Daycare is Our Village

February 23, 2011

It takes a village to raise a child, they say. I think they knew what they were talking about.

Sending the kids to daycare was never what I intended to do. No, I planned to keep them at home, like most other kids, while I went back to work. I had Shaba-aunty who I thought would be happy to look after them. She was already in charge of giving them lunch and putting them to bed for their afternoon nap. And if she couldn’t oblige, there was her sister, our cook, NJ. Both were women who’d worked with us a long time. They were trusted, dependable, sensible, honest, and clean. What more could anyone want?
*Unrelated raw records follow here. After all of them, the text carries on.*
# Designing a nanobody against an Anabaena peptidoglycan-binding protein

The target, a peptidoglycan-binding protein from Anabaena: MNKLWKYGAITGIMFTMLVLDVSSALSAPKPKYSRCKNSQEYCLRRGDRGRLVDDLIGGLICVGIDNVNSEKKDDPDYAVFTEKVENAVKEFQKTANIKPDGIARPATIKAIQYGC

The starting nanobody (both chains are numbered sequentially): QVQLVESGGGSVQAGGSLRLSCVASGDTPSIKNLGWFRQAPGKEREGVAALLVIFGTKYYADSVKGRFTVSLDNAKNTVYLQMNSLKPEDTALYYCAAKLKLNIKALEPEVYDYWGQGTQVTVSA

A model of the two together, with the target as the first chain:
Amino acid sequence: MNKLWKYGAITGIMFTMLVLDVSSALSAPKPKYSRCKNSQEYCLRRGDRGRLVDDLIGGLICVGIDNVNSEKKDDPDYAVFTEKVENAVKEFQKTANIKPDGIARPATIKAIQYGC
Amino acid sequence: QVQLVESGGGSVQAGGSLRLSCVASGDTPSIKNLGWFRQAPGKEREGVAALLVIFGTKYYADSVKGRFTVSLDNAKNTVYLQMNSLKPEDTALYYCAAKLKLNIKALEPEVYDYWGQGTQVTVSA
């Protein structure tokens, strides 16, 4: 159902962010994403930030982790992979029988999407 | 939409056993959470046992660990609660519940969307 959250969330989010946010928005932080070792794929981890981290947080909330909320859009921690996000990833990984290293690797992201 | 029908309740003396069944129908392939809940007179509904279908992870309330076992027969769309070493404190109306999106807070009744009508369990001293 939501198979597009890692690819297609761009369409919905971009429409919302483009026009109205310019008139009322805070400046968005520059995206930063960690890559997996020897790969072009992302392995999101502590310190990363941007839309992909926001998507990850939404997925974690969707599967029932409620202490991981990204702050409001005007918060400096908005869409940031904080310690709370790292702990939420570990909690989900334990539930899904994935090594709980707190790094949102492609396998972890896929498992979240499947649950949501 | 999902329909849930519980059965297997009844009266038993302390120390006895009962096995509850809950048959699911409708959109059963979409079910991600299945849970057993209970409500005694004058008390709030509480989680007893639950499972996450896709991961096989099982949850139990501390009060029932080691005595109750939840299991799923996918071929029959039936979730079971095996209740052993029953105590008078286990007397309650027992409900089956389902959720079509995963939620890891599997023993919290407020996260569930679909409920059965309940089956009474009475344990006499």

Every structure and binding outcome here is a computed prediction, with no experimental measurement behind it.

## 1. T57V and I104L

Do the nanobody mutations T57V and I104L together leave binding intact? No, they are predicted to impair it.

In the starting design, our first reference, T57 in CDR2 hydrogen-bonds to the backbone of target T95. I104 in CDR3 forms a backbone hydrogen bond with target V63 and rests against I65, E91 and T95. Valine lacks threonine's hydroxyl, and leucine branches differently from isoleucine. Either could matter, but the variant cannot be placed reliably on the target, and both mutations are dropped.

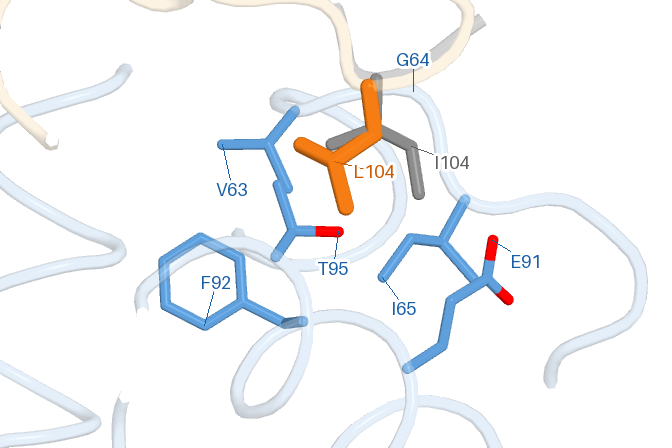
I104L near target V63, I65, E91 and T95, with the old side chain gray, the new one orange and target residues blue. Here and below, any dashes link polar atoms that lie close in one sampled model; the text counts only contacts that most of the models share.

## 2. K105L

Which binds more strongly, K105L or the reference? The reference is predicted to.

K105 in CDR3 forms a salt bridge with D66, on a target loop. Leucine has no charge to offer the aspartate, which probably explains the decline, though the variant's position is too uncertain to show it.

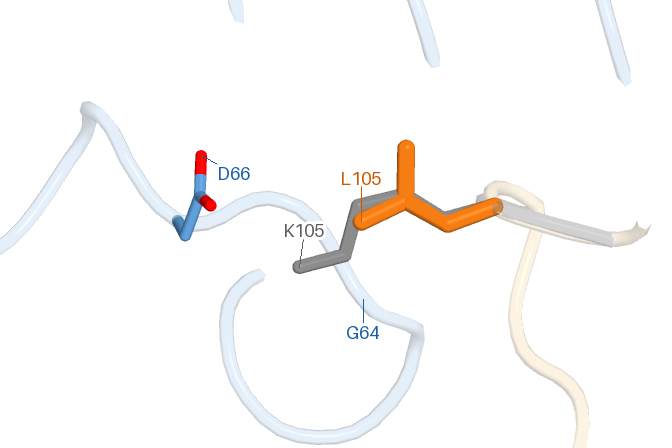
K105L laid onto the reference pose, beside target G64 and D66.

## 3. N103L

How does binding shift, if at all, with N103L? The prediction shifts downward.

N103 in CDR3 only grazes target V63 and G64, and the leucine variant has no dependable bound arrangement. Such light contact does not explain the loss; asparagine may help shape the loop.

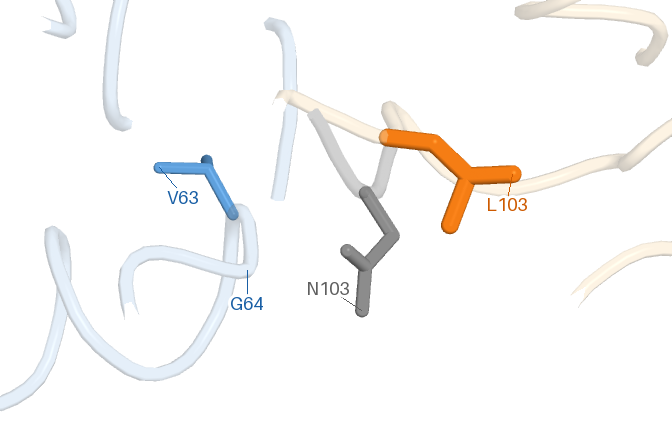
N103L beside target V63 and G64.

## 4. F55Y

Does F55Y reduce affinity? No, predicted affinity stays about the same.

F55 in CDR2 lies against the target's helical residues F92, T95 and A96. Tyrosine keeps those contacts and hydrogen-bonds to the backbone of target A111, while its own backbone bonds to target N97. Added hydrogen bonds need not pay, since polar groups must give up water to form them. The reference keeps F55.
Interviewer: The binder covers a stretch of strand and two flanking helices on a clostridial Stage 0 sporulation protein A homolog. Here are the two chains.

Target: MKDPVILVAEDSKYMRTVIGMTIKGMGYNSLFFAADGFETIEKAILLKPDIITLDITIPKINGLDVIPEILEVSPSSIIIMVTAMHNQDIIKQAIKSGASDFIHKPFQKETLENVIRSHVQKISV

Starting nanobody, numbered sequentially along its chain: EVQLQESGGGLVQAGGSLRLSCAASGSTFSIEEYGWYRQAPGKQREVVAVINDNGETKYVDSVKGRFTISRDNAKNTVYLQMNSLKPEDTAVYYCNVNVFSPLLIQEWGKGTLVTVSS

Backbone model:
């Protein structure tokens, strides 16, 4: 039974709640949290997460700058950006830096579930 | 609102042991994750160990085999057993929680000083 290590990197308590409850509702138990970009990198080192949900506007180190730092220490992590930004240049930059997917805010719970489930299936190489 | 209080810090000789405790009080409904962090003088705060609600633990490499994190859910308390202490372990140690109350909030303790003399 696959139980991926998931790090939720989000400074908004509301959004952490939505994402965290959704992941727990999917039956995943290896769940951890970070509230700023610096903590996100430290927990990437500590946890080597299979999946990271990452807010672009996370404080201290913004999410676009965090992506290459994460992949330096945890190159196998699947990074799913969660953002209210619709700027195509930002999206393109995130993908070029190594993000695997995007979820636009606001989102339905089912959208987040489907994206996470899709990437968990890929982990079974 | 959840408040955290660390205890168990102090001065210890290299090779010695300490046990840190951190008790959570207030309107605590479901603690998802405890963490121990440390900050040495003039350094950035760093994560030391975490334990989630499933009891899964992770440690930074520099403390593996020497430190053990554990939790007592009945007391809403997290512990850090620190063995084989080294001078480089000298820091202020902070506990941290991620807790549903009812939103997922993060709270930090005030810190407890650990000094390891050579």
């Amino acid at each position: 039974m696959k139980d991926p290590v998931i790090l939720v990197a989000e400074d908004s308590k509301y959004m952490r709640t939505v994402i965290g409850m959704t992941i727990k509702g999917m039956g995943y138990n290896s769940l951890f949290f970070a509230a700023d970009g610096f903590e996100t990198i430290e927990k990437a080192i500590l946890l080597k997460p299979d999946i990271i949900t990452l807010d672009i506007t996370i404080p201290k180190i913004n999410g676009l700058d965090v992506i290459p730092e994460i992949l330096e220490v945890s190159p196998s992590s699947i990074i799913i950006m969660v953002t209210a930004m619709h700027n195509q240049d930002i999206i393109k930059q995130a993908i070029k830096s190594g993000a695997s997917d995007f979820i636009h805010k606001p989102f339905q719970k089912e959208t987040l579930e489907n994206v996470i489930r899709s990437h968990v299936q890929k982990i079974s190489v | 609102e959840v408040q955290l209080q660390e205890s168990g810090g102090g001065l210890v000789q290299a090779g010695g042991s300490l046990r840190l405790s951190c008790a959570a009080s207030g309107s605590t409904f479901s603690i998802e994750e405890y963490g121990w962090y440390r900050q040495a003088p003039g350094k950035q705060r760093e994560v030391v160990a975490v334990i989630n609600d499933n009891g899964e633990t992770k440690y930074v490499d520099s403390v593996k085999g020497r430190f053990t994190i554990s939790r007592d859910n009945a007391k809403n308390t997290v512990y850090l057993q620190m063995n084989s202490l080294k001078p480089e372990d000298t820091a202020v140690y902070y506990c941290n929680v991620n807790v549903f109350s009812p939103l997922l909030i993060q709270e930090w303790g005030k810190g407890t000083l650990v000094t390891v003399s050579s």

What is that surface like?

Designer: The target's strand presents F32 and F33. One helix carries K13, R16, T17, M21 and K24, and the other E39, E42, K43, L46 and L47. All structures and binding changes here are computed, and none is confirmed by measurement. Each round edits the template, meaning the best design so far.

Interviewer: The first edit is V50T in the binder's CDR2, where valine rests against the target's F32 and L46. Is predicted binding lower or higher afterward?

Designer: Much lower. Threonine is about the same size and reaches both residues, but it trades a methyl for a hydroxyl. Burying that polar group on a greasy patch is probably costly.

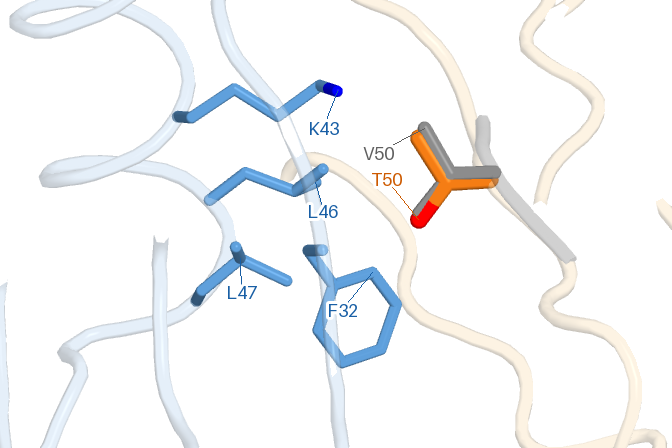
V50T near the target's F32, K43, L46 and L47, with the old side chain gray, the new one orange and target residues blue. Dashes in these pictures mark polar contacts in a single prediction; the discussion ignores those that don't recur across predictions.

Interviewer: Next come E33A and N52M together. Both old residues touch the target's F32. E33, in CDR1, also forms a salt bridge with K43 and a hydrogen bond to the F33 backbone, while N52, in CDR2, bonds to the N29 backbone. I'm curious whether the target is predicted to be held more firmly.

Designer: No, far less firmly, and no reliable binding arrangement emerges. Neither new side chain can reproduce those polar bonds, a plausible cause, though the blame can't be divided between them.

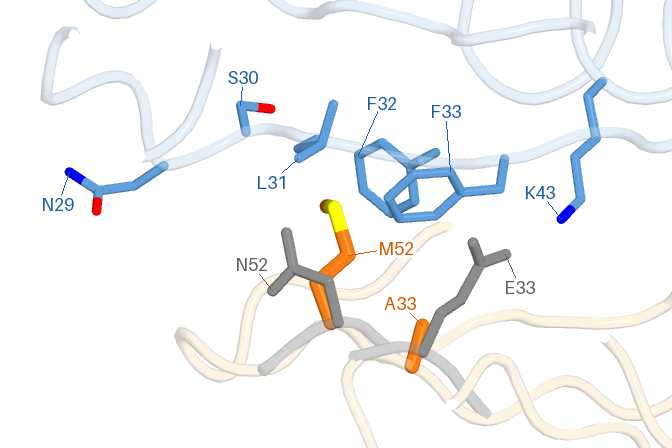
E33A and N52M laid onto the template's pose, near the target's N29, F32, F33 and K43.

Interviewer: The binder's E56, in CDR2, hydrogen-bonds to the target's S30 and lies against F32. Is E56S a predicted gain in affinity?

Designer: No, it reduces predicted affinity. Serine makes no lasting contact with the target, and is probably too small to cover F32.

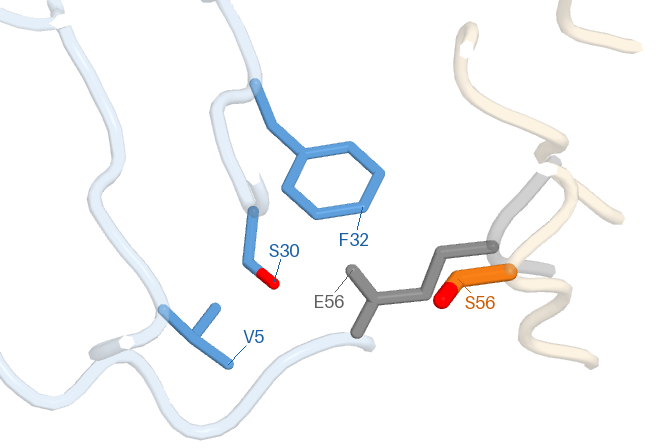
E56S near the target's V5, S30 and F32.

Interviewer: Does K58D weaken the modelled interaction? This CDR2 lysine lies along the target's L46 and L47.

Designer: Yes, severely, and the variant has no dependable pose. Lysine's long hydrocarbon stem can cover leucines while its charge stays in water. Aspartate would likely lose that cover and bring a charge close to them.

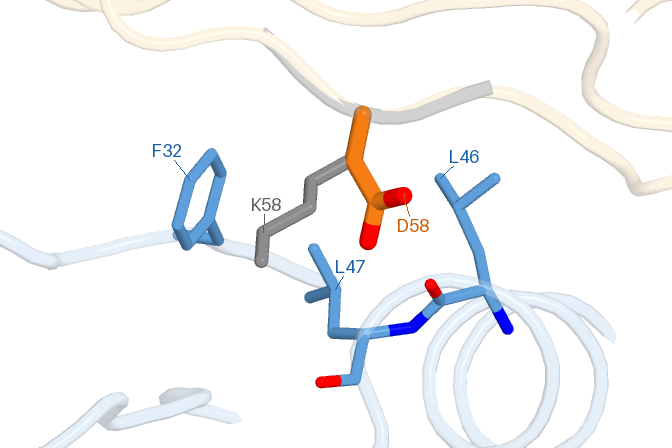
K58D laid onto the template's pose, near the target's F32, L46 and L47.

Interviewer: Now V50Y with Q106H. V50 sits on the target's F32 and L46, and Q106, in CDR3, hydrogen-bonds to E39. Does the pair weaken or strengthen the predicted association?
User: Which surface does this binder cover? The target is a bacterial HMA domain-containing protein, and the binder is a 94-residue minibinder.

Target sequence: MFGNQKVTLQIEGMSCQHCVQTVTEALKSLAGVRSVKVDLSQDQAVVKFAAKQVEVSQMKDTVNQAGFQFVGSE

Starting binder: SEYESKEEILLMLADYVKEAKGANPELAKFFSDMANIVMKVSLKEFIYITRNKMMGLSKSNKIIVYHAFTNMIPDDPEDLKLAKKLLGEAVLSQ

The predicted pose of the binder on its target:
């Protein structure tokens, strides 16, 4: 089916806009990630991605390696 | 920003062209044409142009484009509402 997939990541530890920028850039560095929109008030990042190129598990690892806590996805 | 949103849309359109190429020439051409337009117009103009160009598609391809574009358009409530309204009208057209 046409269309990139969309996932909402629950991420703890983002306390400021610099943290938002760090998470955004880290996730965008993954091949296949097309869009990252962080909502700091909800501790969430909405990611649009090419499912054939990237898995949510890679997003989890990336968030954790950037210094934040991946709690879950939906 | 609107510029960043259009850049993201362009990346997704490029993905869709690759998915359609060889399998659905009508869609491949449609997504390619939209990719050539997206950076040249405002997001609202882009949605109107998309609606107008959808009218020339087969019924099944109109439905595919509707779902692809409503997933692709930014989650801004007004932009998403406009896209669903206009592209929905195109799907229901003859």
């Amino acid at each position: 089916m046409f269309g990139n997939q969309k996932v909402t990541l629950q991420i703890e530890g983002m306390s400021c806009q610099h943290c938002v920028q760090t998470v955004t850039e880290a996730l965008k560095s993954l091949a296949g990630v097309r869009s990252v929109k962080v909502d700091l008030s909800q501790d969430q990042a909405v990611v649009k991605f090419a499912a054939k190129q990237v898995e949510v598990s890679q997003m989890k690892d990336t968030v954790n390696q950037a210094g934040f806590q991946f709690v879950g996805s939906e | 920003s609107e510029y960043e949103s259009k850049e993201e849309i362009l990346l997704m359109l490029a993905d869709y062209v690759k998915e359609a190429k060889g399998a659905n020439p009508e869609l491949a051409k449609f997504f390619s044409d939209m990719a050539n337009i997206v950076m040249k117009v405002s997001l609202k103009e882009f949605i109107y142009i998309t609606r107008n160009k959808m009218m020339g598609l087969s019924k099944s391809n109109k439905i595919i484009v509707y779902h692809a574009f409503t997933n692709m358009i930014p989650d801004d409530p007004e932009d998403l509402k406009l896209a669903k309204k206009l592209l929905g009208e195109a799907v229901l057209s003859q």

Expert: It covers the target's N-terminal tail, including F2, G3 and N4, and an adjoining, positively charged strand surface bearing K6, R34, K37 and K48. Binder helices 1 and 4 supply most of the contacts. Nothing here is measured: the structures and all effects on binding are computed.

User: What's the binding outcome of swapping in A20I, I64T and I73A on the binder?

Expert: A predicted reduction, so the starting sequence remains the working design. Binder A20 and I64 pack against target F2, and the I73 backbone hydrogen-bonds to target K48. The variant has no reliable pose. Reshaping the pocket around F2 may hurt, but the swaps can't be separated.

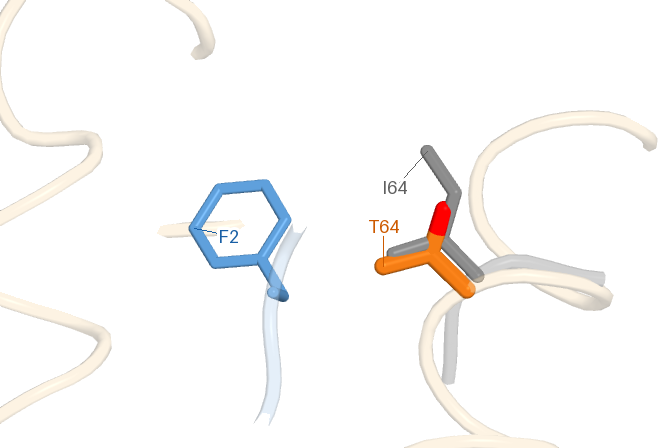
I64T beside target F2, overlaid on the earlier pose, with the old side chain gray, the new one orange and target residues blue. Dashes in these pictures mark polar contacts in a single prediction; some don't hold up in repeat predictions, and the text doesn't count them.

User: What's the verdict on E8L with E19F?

As it turned out, neither of them could oblige – they both had too many other things to look after. So we reluctantly gave up on homecare and looked for a suitable daycare. I’m so glad we did. The truth is, one single, solitary nuclear family is too little for a child, even for two children, even for twins. I’m in no way advocating a joint family as the solution. I’ve seen what happens when our kids get thrown in with a bunch of family members. Discipline goes out the window. They think they can get away with murder and they can. There’s always someone who’ll take their side. And Mom and Dad become the only two who are at all interested in trying to impose some kind of discipline, some kind of schedule. We end up being the ones always trying to get things done. On time. Properly. And we – at least, I – end up screaming and losing my temper (and my mind) over it.

Don’t be under the impression that I often have to deal with this situation. It’s very rare. But it’s enough to give me a glimpse of how it could be.

Homecare that involves paid domestic help is better, because you, the employers, get to call the shots. It doesn’t mean that things will always be done the way you want them to be, but at least you can try. You can unplug the TV. You can ban chocolates and biscuits. Paid domestic help will not, presumably, spend too much of their hard-earned cash buying sweet things for their charges and thereby risk earning their employers’ wrath. The same cannot be said of grandparents. Or even uncles and aunts.

But homecare is essentially boring for kids, especially for kids of this age. Every day, day after day, it’s just the two kids and the one care giver. There’s just a small selection of games and activities that two kids and one adult can enjoy. There’s only a small selection of books and toys. Anyone would be bored after a week or two.

Daycare, on the other hand, is a good combination of the two strategies. We haven’t been able to completely eliminate TV and sweet nothings from the twins’ diet with daycare. But it’s not too much of either. And discipline is not an issue. There are several aunties who give the instructions, and they don’t brook any nonsense. There are more toys and activities than you’d normally have at home, and with so many children and adults around, the possibilities are infinite. Besides, unlike in a house, in daycare, every child is one of many and nobody gets excessive attention. This is good. The kids get to play together a lot with other kids of slightly varying ages. It teaches them to work out a lot of things on their own – taking turns, order, fairness, discipline. But there’s always help at hand should adult intervention or organization be required. Another wonderful thing about daycare is that, you don’t have to depend on just one person. With homecare, if your care giver calls in sick, goes out of town, or has any other reason for being unable to come, you’re stuck. With daycare, there are always helpers around. It doesn’t matter if one or even two of them are absent on any given day. Daycare goes on.

So daycare is sort of the village that raises our kids. And they’re doing a good job of it. When our girls went to Calcutta with Amit and without me for several days last week, by all accounts they were absolutely comfortable, self-assured, confident, and easy-going. It helps that they already know the people there, of course – but just to keep that in perspective, they are only four-and-a-half now and their last visit to Calcutta was more than a year ago, in December 2009. Still, they handled all the ups and downs of travel, the bor jatri (baraat – a five hour bus journey to Durgapur; overnight halt; and five-hour drive back), the festivities, the lots of new faces, new food, changes in meal and nap schedule, and everything else that goes along with such a trip – they handled it all with elan and without the slightest sign of missing mama.

In retrospect, putting the kids in daycare was the best thing to do. The time will come when we will have to take them out of daycare, as school hours get extended and the girls get involved in various classes and activities. But for as long as we have it, it’s a godsend. I wonder why I ever felt reluctant, unsure, or guilty about it?